Lo esencial en el sufrimiento es tener presente que no tenemos por qué pasarlo solos. Una cosa es que la interiorización de los efectos del dolor, por ejemplo, una pérdida, sea un acto intransferible, y otra que el consuelo del prójimo no obre su efecto paliativo. No olvidemos que también la ética desde las víctimas ha golpeado las mentes y los corazones de muchos incrédulos, entre ellos reputados intelectuales de izquierda. El filósofo alemán Herbert Marcuse (1898-1979), en su lecho de muerte confesaba a su colega y compatriota Jürgen Habermas (1929): «¿Ves?. Ahora sé en qué se fundan nuestros juicios valorativos más elementales: En la compasión, en nuestro sentimiento por el dolor de los otros». En todo caso, es esencial no dar al dolor el poder de destruir. La aceptación es con frecuencia la vía más eficaz de superación.

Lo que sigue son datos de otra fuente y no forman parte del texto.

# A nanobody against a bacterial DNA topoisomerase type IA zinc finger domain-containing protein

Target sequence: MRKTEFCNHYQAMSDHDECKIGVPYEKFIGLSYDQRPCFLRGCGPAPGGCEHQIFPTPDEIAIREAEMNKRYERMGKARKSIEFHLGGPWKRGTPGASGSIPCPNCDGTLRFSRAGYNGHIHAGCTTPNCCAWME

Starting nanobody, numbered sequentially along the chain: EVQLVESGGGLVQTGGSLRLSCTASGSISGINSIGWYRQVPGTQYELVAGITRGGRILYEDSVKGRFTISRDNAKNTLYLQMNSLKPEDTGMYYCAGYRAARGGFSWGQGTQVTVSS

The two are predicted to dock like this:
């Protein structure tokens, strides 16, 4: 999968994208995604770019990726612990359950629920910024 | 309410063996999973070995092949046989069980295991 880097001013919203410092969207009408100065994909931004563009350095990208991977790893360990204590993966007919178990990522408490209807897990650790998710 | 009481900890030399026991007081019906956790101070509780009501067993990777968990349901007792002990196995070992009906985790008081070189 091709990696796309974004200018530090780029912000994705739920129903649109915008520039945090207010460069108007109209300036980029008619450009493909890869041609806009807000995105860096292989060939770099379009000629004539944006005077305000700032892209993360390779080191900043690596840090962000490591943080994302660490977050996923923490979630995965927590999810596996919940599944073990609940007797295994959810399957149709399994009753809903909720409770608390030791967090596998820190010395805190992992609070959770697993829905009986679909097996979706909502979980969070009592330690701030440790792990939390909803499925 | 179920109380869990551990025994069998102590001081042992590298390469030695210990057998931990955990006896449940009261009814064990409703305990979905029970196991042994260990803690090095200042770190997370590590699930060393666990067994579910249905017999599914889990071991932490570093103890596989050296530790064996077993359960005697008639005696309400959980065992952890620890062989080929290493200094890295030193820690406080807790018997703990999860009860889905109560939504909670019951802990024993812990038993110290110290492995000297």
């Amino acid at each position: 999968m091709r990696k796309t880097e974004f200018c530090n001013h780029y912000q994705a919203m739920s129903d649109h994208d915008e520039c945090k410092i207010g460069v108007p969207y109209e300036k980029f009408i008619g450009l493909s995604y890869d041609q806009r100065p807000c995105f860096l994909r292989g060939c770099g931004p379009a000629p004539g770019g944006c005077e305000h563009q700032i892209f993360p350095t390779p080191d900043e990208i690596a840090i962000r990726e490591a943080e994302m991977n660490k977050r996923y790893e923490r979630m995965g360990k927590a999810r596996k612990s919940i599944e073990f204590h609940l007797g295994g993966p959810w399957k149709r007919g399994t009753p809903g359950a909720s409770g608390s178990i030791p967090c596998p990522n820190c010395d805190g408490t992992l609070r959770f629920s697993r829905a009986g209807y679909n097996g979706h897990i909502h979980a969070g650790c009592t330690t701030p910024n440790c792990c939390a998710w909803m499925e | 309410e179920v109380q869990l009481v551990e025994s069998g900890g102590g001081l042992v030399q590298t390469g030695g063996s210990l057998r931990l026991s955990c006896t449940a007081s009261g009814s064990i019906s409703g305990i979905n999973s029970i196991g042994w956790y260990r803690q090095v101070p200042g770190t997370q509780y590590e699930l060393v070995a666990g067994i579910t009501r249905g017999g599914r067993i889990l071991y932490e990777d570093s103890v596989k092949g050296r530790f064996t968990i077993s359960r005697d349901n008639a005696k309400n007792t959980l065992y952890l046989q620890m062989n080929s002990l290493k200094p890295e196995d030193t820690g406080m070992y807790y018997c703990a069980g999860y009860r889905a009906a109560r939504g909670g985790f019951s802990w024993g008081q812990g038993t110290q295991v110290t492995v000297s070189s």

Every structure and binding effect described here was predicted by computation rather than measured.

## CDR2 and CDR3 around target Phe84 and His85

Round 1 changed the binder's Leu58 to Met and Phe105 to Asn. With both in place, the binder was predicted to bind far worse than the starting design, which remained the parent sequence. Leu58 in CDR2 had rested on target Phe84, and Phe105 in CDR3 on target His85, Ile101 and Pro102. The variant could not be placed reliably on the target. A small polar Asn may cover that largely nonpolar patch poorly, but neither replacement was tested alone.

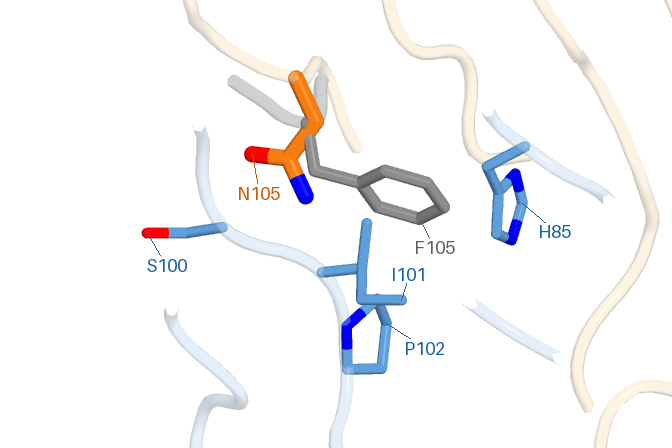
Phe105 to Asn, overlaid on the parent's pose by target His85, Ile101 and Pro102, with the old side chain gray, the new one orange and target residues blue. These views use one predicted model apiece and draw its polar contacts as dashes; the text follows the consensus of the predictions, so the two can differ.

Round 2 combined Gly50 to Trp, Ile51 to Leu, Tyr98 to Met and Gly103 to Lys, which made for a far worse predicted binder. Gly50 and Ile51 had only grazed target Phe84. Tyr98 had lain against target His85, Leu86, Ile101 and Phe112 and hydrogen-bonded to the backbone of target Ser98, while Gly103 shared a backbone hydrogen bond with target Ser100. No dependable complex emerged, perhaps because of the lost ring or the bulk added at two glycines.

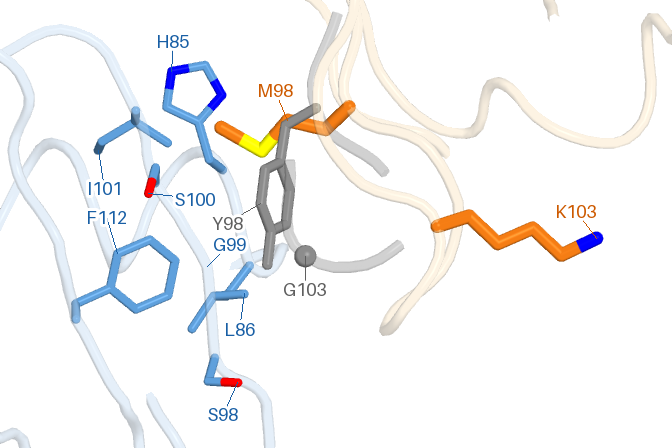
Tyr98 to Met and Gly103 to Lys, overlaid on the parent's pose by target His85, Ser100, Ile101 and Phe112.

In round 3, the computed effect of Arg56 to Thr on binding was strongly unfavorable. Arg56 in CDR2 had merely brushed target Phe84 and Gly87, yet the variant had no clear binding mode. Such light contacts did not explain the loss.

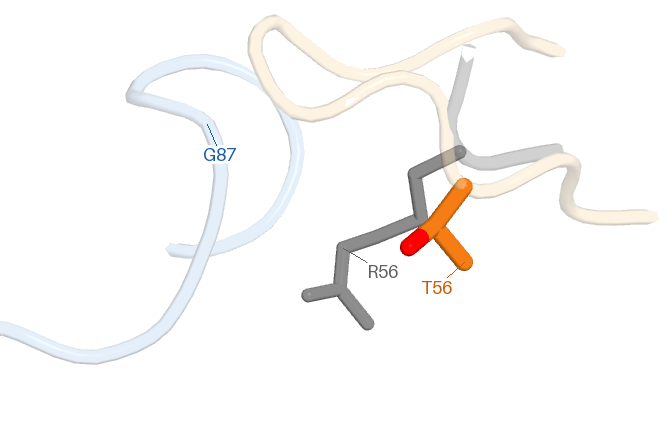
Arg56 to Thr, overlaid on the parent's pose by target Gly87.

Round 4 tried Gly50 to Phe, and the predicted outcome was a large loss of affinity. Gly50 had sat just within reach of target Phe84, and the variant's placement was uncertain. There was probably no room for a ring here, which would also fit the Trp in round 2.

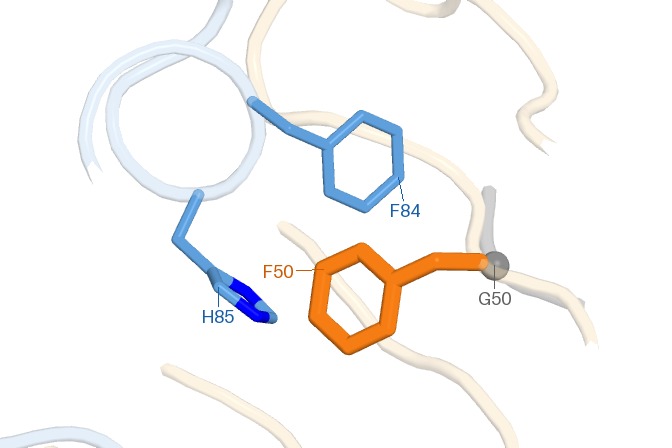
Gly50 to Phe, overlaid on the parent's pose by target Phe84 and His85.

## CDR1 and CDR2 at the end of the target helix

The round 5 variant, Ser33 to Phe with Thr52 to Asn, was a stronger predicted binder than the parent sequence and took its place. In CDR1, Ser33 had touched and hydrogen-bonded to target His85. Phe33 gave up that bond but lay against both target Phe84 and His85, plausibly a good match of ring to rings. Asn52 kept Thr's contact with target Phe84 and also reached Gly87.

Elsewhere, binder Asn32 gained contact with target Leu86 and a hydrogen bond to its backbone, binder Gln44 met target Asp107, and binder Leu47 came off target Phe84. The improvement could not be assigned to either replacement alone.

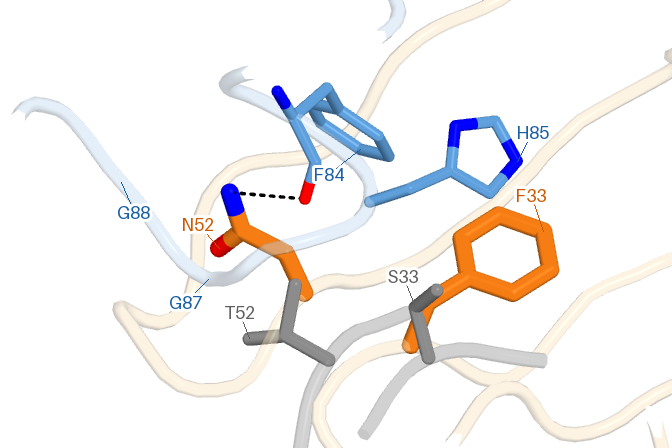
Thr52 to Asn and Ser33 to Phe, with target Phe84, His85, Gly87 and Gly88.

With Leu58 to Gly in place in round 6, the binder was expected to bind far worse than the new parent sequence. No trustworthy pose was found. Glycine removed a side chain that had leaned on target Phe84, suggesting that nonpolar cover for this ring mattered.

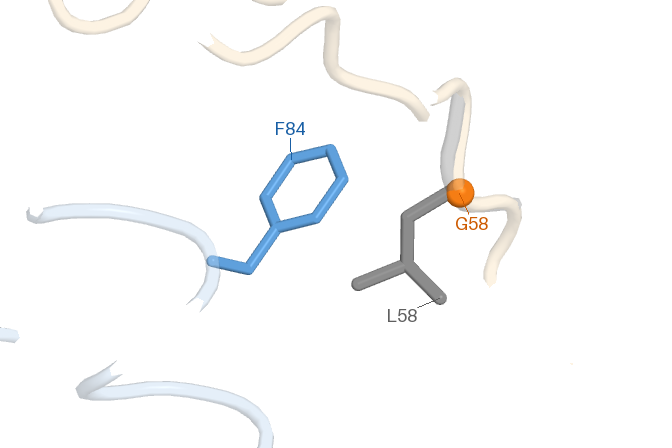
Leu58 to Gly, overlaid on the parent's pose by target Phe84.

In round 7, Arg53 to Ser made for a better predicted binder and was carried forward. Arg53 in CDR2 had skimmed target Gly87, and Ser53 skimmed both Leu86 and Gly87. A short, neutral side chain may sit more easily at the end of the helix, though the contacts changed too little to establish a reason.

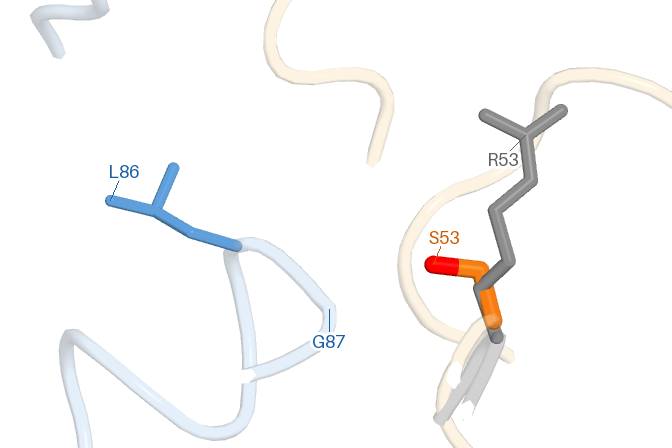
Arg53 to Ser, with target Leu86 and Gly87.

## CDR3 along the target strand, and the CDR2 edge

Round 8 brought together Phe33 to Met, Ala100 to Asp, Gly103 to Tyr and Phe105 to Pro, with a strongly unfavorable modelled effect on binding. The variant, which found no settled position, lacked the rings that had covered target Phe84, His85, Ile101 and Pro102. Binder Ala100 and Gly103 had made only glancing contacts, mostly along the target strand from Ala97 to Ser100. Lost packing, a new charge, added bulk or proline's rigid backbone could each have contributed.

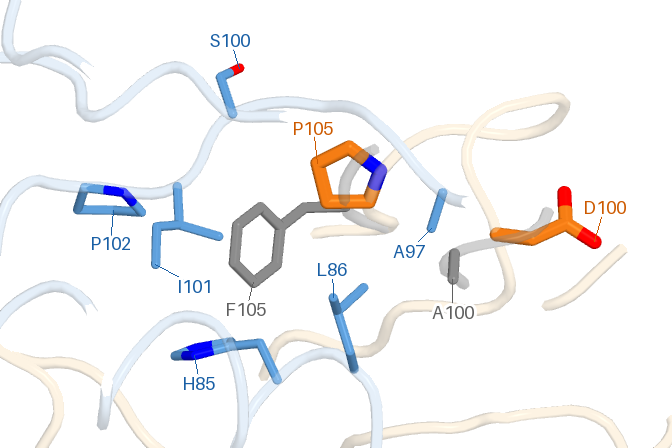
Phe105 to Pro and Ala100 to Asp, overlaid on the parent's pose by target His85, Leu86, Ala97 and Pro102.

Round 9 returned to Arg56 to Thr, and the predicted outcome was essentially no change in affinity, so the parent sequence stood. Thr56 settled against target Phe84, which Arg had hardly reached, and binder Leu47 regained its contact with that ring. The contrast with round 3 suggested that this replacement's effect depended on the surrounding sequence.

«En estos tiempos de tribulación no hacer mudanza», exhortaba Ignacio de Loyola (1491-1556). No se trataba de un consejo del fundador de la Compañía de Jesús a los nuevos miembros de la orden para que no cambiasen de sede, sino que se trataba de un exhorto para que resistieran los embates de los poderes terrenales. Pues, de la misma manera, es necesario hoy en día mantenernos firmes ante la marea de horror, injusticia y relativismo que invade nuestras vidas. Debemos despojarnos de esa teología del sufrimiento que, aún para los no creyentes, permanece viva en buena parte de la conciencia colectiva. Combatamos el sufrimiento con la fuerza de la fe en el hombre. Busquemos dentro de nosotros y en la naturaleza misma.
Para un verdadero creyente, Dios no quiere ni necesita que nosotros suframos los pesares de la vida, pero permite que el sufrimiento se produzca porque —como dijo con tanta claridad Harold Kushner (Cuando a la gente buena le pasan cosas malas)—, «Si Dios actuara de otra manera bloquearía nuestra naturaleza humana y nuestra condición humana.» Los accidentes ocurren, la muerte nos llega, las enfermedades son frecuentes en nuestro mundo, pero Dios no nos hace esas cosas. Somos seres humanos totales y finitos, que vivimos en un planeta donde suceden desastres naturales, donde existen las condiciones genéticas, donde a veces optamos por cosas mezquinas o lamentables, donde la vida no siempre se desarrolla como lo habíamos planeado o como lo deseábamos. Poseemos la gracia divina y nos agobia nuestra humanidad, el misterio de llegar a integrar nuestra individualidad mediante continuos adioses. Somos frágiles e incompletos, estamos siempre sujetos a posibles pesares. Vivimos en un mundo donde sabemos que no podemos huir de nuestra propia muerte, nuestro último adiós antes de la bienvenida eterna.